Admittedly, I am not a fan of Transparency International’s Corruption Perception Index (CPI) (and similar perceptions-based indices), the limitations of which are discussed at length in our book, A Users’ Guide to Measuring Corruption. I was going to rant about a very public abuse of the CPI last week, then got distracted by actual work… but another blog post referencing the same flimsy comparisons between the CPI and the price of oil has gotten me all into a lather again.
First was a Bloomberg piece last week that quoted a Russian economist arguing that, “Russian corruption may decline this year as the slumping price of oil reduces the amount of ‘easy’ money available to pay bribes.” The story observed how,
…corruption rises and falls with the price of oil. Russia had its best-ever score on Transparency International’s corruption perceptions index in 2004 when the price of Urals crude, Russia’s chief export blend, averaged $34.18 a barrel. The country received its worst score last year since 2001 when Urals surged to a record $142.94 a barrel and averaged $95.10.
Then I ran across this post on the Center for International Private Enterprise’s Development Blog [full disclosure: CIPE is a funder of Global Integrity and are good friends]. In it, CIPE’s Eric Hontz points readers to the same Bloomberg piece, noting how, “The petrodollars flooding the country were hiding a dirty little non-secret – endemic corruption…It is difficult to think of an adjective strong enough to describe the level of corruption in Russia – estimated by one source at 50% of GDP!”
Now for my rant.
In the view of most experts (including me), the CPI is not appropriate as a tool for tracking change over time. The various third-party opinion polls that feed into the CPI change year to year — for Russia in 2001, there were 10 surveys used to generate Russia’s score on the CPI. In 2004, there were 15. Additionally troubling is that the actual data sources for a given year’s CPI score aren’t necessarily gathered in that year!

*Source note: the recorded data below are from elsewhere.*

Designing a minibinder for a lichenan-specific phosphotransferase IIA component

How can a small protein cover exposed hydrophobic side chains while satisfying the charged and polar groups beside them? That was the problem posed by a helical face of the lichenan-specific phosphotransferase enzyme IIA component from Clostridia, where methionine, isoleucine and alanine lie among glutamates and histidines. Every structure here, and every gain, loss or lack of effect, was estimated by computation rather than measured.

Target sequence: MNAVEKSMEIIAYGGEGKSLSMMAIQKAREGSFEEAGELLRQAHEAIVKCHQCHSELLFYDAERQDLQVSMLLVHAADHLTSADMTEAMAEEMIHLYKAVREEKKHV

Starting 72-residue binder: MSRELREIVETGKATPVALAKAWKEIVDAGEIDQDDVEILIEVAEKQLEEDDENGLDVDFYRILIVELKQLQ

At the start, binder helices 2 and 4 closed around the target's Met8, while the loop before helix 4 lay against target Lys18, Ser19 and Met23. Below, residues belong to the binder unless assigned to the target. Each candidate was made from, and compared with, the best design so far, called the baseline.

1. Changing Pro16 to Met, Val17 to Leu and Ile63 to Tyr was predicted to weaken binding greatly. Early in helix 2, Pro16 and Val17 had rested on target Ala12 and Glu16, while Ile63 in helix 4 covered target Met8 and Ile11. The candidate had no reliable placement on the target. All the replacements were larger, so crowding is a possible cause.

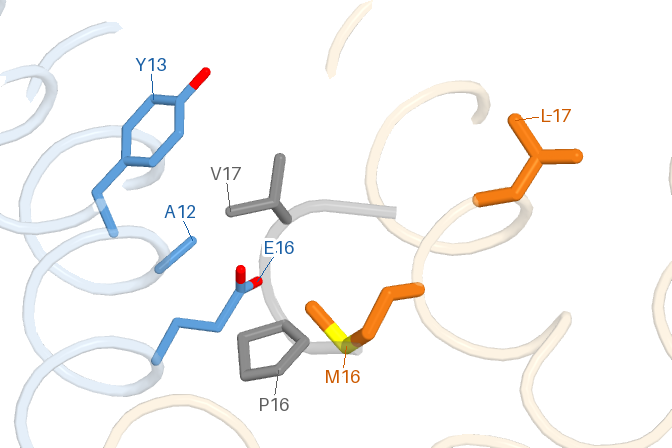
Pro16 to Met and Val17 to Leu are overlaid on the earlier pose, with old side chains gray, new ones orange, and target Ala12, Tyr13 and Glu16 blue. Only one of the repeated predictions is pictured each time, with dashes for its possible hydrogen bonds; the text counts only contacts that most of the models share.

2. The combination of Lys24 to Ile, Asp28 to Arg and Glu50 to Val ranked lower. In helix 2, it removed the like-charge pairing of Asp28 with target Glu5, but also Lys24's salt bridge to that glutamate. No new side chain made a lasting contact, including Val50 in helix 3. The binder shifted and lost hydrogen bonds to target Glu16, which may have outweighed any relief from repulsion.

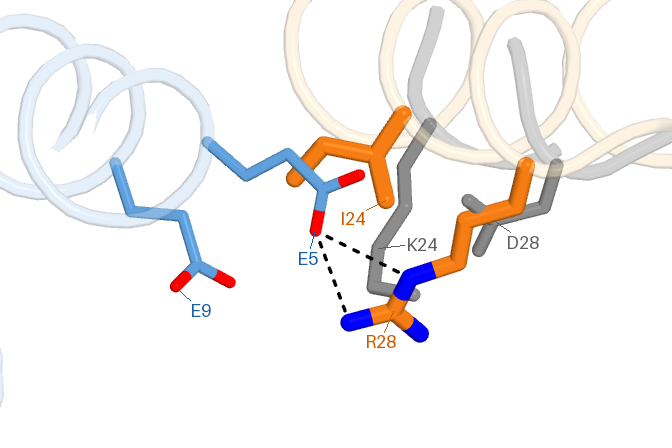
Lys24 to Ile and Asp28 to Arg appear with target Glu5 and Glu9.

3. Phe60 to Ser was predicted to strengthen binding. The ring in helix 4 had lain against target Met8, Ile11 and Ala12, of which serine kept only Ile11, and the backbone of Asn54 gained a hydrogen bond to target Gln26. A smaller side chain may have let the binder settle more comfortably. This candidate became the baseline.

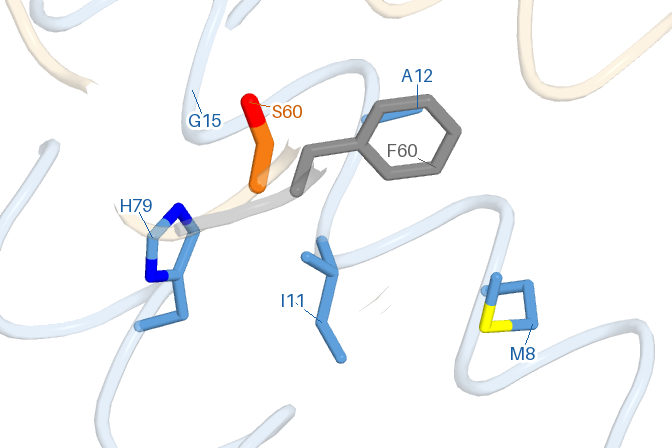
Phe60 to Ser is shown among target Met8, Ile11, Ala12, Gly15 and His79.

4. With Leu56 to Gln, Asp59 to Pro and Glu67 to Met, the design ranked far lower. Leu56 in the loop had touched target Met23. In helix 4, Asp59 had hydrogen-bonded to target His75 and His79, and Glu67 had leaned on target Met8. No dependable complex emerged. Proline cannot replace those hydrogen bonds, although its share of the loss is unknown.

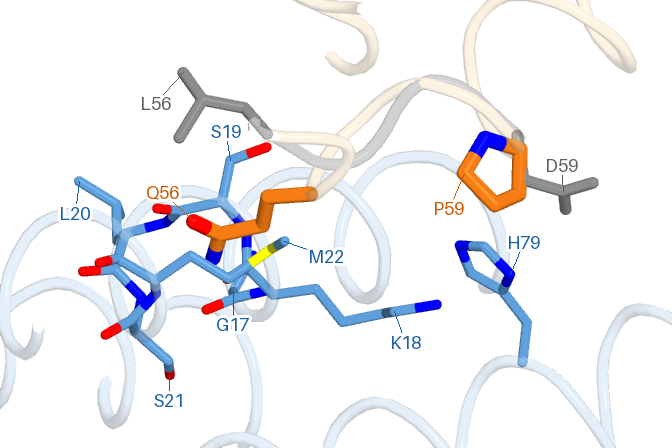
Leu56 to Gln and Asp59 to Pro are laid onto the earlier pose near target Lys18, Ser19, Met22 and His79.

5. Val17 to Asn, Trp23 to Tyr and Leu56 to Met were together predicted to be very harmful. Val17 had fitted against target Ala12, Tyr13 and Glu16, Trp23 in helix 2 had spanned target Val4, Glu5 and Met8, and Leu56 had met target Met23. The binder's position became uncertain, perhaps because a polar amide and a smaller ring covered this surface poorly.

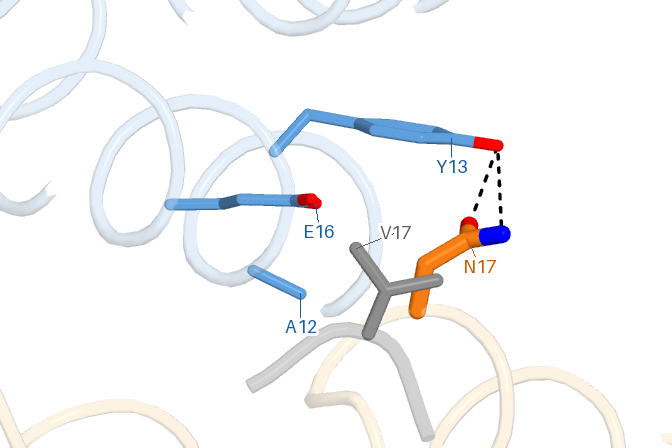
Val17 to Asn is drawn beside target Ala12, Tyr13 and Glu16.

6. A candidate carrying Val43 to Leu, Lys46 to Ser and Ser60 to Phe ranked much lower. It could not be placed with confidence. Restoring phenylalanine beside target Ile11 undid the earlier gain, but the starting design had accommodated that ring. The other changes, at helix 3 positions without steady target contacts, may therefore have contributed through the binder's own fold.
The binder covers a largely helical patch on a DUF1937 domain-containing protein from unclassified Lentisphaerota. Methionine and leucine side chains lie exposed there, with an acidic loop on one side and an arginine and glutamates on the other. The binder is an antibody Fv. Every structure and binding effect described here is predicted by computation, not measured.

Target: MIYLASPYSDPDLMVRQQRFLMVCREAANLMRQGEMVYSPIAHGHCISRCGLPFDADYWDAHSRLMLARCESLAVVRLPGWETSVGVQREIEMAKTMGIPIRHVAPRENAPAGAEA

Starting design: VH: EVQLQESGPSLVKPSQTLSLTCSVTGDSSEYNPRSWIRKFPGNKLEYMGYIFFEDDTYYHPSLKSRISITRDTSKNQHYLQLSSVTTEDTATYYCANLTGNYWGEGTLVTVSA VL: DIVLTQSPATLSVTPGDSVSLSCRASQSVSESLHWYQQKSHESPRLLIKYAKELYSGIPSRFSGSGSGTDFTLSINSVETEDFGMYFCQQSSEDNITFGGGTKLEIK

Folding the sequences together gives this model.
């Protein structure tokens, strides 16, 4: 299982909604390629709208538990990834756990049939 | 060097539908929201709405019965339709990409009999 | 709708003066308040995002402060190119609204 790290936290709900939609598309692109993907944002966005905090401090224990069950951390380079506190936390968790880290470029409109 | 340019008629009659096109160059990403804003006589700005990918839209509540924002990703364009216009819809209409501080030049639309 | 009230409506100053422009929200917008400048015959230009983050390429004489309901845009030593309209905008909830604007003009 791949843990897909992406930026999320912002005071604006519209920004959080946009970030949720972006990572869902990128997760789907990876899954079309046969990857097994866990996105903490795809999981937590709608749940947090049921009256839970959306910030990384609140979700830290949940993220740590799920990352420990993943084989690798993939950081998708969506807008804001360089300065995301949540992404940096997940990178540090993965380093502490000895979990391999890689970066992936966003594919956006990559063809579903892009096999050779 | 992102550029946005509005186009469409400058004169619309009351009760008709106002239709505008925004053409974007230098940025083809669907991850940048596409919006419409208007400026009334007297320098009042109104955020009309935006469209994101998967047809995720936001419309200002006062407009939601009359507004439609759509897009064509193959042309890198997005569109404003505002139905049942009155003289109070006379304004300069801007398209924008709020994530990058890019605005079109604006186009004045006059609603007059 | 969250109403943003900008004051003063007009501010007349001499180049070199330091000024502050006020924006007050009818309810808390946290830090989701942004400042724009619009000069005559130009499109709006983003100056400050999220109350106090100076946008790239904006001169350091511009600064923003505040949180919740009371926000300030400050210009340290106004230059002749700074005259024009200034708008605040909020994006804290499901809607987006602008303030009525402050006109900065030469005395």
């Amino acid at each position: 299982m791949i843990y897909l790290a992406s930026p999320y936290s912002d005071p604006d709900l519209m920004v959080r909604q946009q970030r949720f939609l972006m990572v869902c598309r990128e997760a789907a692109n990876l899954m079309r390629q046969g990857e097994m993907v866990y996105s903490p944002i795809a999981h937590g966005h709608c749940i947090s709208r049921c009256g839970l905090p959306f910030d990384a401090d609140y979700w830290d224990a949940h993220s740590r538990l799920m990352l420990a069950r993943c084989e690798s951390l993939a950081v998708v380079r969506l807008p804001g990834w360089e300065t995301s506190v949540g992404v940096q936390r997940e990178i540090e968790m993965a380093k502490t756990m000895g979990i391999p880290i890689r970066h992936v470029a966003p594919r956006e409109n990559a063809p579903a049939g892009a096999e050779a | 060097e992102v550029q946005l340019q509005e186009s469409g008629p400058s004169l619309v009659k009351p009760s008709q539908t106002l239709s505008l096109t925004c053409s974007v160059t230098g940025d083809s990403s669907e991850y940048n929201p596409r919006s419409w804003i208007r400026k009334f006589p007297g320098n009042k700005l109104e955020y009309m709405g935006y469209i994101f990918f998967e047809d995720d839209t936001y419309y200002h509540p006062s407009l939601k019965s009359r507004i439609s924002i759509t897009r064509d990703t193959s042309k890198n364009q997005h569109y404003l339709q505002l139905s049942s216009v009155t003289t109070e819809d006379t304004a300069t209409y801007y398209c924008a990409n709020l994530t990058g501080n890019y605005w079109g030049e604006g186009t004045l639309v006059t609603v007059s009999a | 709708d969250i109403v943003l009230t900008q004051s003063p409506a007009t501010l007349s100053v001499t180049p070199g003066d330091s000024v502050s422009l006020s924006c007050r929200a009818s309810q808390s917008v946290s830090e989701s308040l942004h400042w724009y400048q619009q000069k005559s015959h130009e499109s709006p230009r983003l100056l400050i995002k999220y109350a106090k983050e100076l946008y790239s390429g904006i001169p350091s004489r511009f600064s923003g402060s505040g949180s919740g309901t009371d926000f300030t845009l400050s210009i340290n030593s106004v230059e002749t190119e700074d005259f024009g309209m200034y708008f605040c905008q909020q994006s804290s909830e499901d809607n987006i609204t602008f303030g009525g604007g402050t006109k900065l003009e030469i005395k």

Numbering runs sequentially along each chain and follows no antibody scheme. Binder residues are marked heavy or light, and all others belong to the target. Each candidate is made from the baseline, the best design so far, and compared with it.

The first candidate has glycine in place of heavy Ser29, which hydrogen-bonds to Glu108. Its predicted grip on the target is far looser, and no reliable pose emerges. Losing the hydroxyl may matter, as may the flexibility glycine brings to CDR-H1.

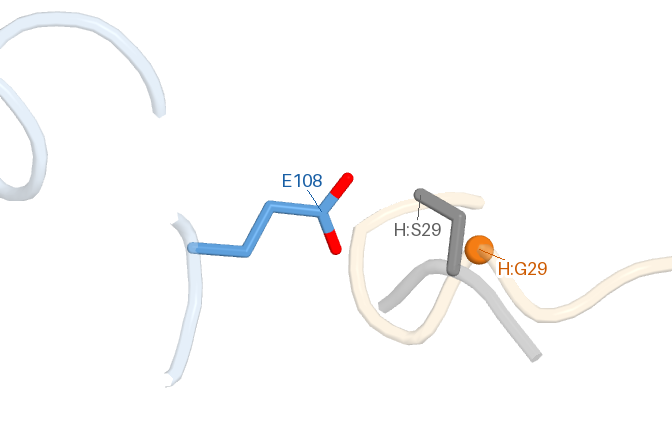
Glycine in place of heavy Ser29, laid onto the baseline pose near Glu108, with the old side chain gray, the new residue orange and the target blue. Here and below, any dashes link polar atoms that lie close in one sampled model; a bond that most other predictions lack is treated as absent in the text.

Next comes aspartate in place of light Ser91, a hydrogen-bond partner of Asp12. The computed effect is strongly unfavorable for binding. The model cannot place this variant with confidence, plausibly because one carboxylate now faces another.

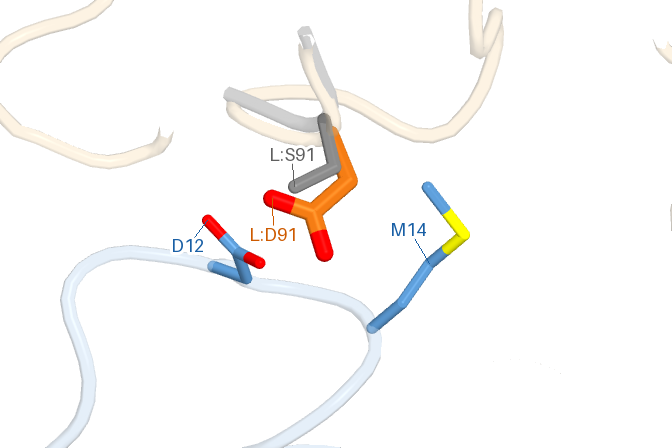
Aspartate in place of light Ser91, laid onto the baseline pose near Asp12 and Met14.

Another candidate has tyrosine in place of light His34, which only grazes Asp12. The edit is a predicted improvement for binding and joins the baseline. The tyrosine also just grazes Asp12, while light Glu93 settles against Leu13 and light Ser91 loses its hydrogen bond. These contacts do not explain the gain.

Russia’s “2004” CPI score, for instance, is an amalgam of disparate surveys and polls carried out in 2002, 2003, and 2004…so the label “2004” is itself subject to questioning. You don’t need a PhD in statistics to understand why comparing Russia’s 2001 CPI score to its 2004 score is similar to comparing apples to oranges. To TI’s credit, they have long warned users against interpreting change over time too precisely:
The index primarily provides a snapshot of the views of business people and country analysts for the current or recent years, with less of a focus on year-to-year trends. If comparisons with previous years are made, they should only be based on a country’s score, not its rank…
Year-to-year changes in a country’s score can either result from a changed perception of a country’s performance or from a change in the CPI’s sample and methodology. The only reliable way to compare a country’s score over time is to go back to individual survey sources, each of which can reflect a change in assessment.
If the people publishing the data tell you upfront they have reservations with year-to-year comparisons, maybe we should pay attention to that — call me crazy. Unfortunately, these nuances are lost on most reporters and even savvier experts.